The focus of nearly all the doctors I saw was on how to finagle the diagnosis to the insurer to expedite payment rather than on patient care. I found there was a pattern among doctors, in general, to downplay a patient’s condition to the insurer to expedite payment. At first, this didn’t faze me. But then, the doctors forgot what the real diagnosis was, hence making it impossible for me to get the care I needed. If doctors persist in massaging their diagnoses as they’re taught to in classes held on how to expedite insurance payments, they should at least keep two sets of books to separate reality from fiction.
Under our current money focused system, our medical community is playing Russian roulette with an aging population. It’s causing people, like me, to become disabled unnecessarily. Refuse to change and just watch our nation’s social security fund being drained at a much faster rate by the increased numbers applying for disability because no one would address the impaired quality of care largely caused by our health payment system.
Outpatient care should be designed around a center in which internists and various specialists work together to come up with a comprehensive diagnosis. All would know how to read radiographs and be required to consult each other and come up with a comprehensive diagnosis before the first prescription was written. Liability for patient welfare would rest equally on the shoulders of each member of the diagnosing team, thereby creating an internal peer review check to reduce errors.

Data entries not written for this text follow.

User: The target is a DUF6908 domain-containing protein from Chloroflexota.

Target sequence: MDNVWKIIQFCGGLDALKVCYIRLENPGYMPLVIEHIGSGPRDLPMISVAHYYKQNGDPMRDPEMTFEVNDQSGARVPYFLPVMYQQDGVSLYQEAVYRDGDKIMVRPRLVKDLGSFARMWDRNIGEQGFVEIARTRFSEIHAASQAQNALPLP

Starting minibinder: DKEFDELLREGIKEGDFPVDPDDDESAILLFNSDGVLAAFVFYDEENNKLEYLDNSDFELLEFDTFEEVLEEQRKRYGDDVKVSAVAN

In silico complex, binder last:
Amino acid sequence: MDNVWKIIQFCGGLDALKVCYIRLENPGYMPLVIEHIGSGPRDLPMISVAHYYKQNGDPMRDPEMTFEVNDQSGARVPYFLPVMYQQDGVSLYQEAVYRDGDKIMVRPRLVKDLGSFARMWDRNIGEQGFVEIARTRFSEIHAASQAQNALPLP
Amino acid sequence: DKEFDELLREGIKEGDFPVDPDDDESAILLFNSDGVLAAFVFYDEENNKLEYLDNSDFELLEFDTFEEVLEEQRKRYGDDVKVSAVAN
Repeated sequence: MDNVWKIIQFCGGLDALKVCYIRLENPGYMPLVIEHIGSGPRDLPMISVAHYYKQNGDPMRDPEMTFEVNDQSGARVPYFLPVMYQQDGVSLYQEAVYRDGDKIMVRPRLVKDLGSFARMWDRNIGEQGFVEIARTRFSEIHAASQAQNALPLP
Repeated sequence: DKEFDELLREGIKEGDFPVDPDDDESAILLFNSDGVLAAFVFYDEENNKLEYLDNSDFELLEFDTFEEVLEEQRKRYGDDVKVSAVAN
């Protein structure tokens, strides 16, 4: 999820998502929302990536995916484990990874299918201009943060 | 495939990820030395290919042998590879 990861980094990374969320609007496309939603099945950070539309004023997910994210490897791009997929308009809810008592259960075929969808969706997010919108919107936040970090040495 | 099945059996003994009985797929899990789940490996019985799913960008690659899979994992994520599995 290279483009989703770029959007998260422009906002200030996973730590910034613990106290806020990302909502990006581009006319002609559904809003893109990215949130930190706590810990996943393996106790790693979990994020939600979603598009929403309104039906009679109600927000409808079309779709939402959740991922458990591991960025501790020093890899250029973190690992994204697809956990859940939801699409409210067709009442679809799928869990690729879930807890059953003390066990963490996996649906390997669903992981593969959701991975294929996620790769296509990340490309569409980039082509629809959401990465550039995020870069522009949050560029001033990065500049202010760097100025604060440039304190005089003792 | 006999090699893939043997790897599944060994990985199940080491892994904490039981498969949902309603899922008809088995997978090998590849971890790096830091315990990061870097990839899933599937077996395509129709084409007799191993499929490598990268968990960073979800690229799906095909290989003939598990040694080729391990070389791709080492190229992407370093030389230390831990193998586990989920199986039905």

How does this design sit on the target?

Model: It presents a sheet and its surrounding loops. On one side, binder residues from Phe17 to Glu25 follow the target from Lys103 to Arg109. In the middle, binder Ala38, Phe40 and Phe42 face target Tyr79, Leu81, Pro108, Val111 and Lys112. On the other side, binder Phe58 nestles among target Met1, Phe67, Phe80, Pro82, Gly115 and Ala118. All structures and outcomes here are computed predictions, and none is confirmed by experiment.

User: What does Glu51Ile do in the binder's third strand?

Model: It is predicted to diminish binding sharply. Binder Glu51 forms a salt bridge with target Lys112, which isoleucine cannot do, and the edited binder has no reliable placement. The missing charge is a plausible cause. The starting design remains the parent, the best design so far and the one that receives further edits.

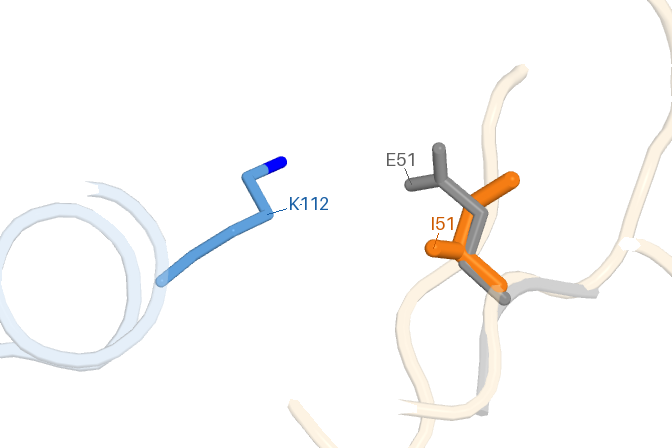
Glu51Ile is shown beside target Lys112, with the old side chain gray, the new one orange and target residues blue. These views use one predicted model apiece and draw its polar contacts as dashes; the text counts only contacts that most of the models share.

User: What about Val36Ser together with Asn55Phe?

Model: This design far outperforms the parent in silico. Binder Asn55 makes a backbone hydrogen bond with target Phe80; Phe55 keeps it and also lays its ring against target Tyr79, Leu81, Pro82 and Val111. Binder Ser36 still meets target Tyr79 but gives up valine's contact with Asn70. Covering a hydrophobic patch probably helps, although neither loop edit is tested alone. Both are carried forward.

This would prevent a patient who started taking medication prescribed by one doctor from skewing test results ordered by the next specialist, seen weeks later. This would lead to faster and more accurate diagnoses since specialists are trained to only look for disease within their respective fields. Using the combined knowledge of all specialists upfront would drastically reduce the number of specialists who unsuccessfully treat a patient’s secondary symptoms while the root cause of disease goes unaddressed. This would mean less administrative paperwork, less test duplication, less wasted gas driving to all the different specialists’ offices and testing facilities and would drastically reduce the overall cost of health care. This would lead to greater patient health outcome and satisfaction.

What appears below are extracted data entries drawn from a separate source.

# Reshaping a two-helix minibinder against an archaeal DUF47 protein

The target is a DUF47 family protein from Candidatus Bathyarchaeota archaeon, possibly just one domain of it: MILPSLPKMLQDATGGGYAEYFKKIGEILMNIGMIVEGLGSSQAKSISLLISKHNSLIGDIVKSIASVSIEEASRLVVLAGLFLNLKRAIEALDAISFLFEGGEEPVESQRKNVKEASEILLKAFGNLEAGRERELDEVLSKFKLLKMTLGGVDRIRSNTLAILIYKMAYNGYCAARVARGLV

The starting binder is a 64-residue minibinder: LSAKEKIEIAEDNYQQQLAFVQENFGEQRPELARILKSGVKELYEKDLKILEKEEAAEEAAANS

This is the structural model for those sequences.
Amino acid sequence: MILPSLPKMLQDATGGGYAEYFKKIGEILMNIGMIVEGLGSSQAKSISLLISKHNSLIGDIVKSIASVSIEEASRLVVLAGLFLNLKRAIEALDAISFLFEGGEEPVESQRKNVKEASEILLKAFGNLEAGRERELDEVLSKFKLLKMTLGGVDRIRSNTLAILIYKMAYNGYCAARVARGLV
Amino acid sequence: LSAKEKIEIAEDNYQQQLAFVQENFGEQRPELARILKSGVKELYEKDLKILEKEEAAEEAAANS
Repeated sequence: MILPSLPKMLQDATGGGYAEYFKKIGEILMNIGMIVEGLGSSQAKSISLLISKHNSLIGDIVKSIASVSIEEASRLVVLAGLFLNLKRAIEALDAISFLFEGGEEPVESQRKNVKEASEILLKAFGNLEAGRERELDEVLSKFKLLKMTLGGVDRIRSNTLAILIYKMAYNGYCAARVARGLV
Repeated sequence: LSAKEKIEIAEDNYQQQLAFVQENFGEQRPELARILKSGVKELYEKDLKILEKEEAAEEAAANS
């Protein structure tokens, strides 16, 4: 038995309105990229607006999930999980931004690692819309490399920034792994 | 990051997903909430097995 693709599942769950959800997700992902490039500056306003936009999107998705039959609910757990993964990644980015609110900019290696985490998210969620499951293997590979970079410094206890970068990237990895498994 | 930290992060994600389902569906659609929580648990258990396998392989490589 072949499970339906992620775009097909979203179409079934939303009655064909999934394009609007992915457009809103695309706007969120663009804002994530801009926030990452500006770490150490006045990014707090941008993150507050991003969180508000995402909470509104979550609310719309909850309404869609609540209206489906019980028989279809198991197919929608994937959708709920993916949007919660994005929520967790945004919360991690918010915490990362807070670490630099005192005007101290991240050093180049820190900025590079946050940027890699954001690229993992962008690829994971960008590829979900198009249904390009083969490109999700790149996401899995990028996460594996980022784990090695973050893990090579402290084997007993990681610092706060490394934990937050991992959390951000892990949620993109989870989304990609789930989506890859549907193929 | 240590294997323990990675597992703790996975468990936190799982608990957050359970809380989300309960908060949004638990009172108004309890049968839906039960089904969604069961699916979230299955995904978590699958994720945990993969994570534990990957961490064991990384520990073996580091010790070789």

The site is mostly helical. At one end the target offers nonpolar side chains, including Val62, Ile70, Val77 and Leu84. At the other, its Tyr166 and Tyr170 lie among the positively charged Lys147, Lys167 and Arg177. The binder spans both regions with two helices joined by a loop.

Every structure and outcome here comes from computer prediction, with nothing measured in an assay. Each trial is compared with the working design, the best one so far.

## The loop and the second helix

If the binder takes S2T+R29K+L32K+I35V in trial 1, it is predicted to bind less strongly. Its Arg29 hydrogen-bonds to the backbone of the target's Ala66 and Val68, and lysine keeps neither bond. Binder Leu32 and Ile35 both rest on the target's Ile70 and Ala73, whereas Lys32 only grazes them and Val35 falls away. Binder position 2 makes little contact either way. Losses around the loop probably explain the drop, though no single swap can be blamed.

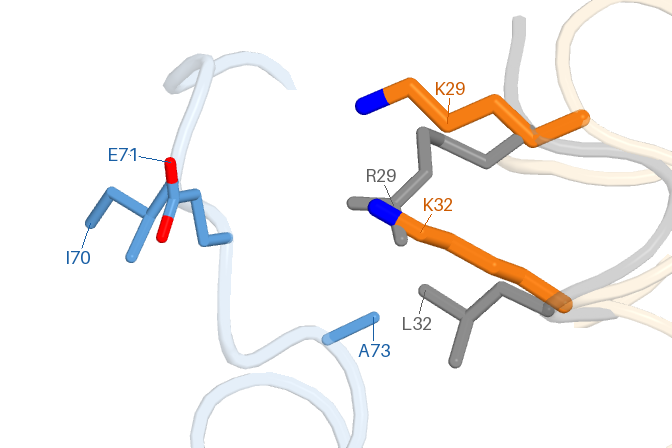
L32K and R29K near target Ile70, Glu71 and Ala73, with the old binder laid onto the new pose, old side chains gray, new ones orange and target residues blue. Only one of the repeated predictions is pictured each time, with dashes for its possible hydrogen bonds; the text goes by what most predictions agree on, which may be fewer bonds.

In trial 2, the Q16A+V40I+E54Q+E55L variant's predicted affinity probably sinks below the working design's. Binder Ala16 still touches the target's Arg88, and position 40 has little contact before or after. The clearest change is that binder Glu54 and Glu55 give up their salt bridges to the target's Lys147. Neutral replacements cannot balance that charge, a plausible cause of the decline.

The last few years trying to be heard or get help, I contacted all kinds of folks and tried all kinds of things to get through. I kept getting kicked downstairs to the admin or staff more concerned with protecting their realm than with truly assisting anyone with anything. It’s quite a statement about human nature.
When you get that many no’s, you begin to start wondering what it is about yourself or your approach that turns people off. Then you look around at the rooms full of people in the same boat, and you realize no approach can affect change if the recipient lacks the knowledge or experience required for you to get through. You feel like you’re Al Gore trying to get across the concept of global warming. You wonder if you have the same quality that enabled him to persevere. Then you think of the alternative — give up, die.

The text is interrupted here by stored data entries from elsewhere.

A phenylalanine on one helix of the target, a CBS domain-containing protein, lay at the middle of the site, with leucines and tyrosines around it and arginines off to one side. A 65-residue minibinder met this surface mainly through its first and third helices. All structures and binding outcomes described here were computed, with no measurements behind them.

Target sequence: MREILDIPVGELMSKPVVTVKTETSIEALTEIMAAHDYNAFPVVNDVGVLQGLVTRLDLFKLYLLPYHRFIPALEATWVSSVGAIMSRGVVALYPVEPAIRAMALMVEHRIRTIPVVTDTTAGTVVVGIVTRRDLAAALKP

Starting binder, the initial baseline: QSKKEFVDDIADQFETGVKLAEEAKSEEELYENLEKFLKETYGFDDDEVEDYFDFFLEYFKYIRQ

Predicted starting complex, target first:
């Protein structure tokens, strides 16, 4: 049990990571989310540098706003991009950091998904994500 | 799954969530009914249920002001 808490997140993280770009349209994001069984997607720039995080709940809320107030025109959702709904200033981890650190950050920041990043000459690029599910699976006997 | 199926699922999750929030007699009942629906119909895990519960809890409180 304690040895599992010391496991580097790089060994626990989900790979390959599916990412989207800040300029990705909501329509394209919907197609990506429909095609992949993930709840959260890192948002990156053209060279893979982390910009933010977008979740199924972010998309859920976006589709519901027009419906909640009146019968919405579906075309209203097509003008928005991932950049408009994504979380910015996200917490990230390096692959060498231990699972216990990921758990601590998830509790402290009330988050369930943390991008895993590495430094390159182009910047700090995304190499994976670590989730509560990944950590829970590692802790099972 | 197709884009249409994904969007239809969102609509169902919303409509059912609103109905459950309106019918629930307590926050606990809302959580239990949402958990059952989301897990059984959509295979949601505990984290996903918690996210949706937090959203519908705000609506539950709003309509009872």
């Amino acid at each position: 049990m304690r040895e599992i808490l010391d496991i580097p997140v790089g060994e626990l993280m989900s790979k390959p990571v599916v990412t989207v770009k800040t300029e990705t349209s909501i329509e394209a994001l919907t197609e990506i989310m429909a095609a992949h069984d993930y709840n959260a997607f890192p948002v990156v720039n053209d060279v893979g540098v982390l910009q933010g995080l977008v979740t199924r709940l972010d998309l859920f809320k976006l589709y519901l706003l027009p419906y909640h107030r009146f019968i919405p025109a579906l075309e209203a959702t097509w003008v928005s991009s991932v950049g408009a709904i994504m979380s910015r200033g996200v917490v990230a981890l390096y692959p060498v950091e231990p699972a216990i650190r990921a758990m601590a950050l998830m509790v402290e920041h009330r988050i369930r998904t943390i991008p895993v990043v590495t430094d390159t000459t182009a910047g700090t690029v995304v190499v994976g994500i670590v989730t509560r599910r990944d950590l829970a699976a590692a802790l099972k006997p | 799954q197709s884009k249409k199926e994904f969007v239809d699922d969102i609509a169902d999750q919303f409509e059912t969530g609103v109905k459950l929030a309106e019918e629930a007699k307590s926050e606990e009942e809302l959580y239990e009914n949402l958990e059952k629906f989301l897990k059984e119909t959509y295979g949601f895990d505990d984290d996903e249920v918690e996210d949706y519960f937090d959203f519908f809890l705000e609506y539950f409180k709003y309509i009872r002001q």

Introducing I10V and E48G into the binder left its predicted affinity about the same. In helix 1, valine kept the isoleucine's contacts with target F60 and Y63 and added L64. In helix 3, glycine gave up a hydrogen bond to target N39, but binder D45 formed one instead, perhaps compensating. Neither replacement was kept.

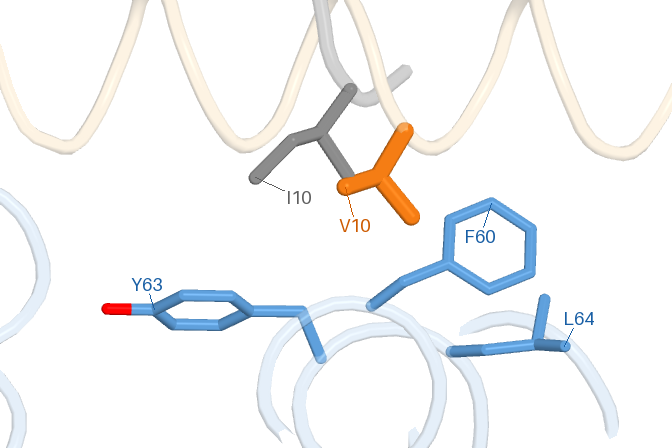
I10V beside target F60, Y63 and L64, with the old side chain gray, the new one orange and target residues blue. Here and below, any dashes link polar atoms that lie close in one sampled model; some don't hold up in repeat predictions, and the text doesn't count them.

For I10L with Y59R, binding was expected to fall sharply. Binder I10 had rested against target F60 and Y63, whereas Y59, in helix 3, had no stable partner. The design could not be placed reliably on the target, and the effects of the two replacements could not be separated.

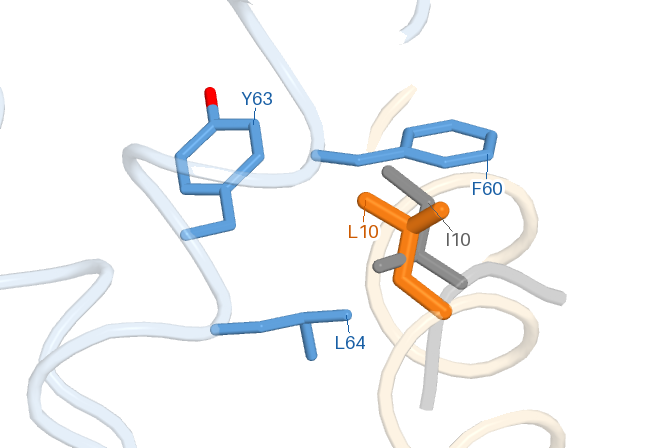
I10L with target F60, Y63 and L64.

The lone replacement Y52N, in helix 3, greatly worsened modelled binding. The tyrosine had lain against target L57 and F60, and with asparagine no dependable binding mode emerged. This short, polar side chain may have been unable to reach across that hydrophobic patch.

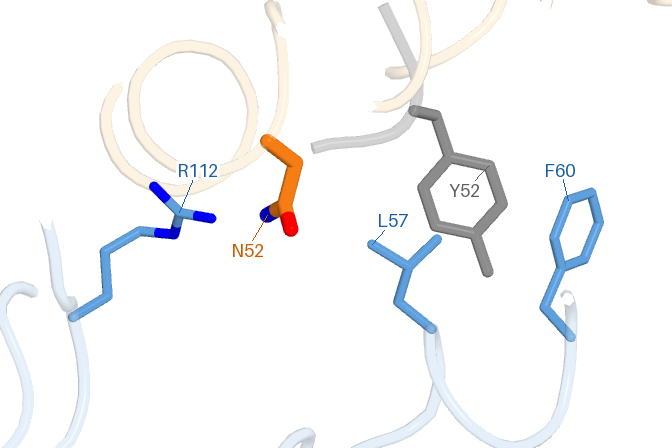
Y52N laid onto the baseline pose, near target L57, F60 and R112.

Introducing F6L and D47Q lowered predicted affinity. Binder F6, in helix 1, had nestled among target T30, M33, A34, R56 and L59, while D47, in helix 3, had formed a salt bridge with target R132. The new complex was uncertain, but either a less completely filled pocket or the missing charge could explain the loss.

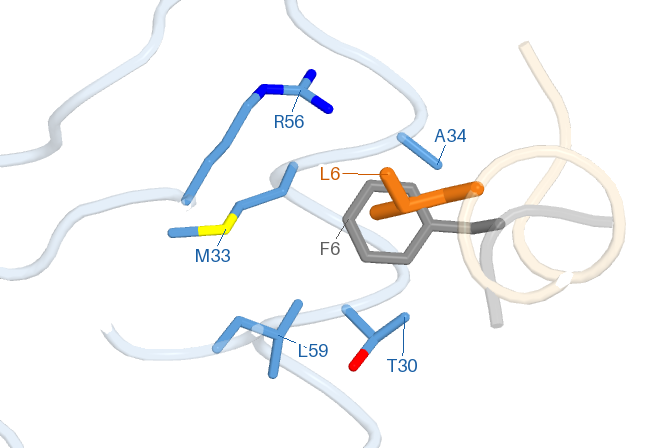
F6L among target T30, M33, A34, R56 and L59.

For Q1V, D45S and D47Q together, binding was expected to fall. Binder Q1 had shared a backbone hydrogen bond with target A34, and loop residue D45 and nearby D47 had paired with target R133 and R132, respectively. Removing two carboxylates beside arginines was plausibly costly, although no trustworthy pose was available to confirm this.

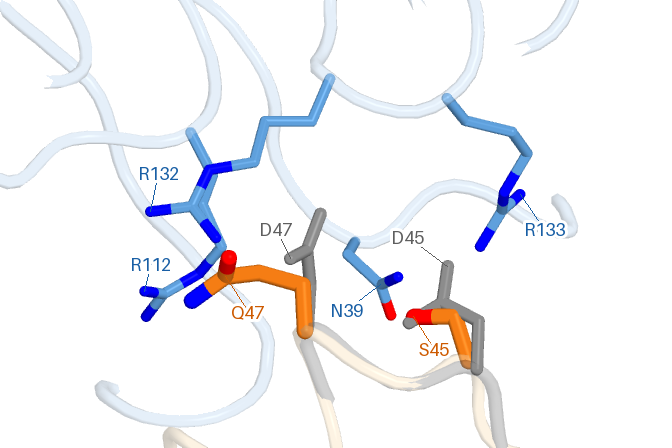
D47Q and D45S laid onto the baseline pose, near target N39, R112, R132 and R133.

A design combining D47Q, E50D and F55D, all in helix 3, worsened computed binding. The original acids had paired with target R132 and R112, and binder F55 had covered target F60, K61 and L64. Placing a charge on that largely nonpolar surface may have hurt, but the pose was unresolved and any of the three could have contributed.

How loudly can someone yell H E L P!!! and still be ignored? All the while, you feel the cognitive dysfunction from your illness increase. You think you might wake up one day too alzheimerish to remember enough to care. That’s why I had to write down my experiences with outpatient care doctors and the medical community before I forgot. The stories are compelling and shed light on the chasm between medical research and the practice of medicine that hasn’t altered its robotic, deistic ways in over 30 years despite mind blowing advances.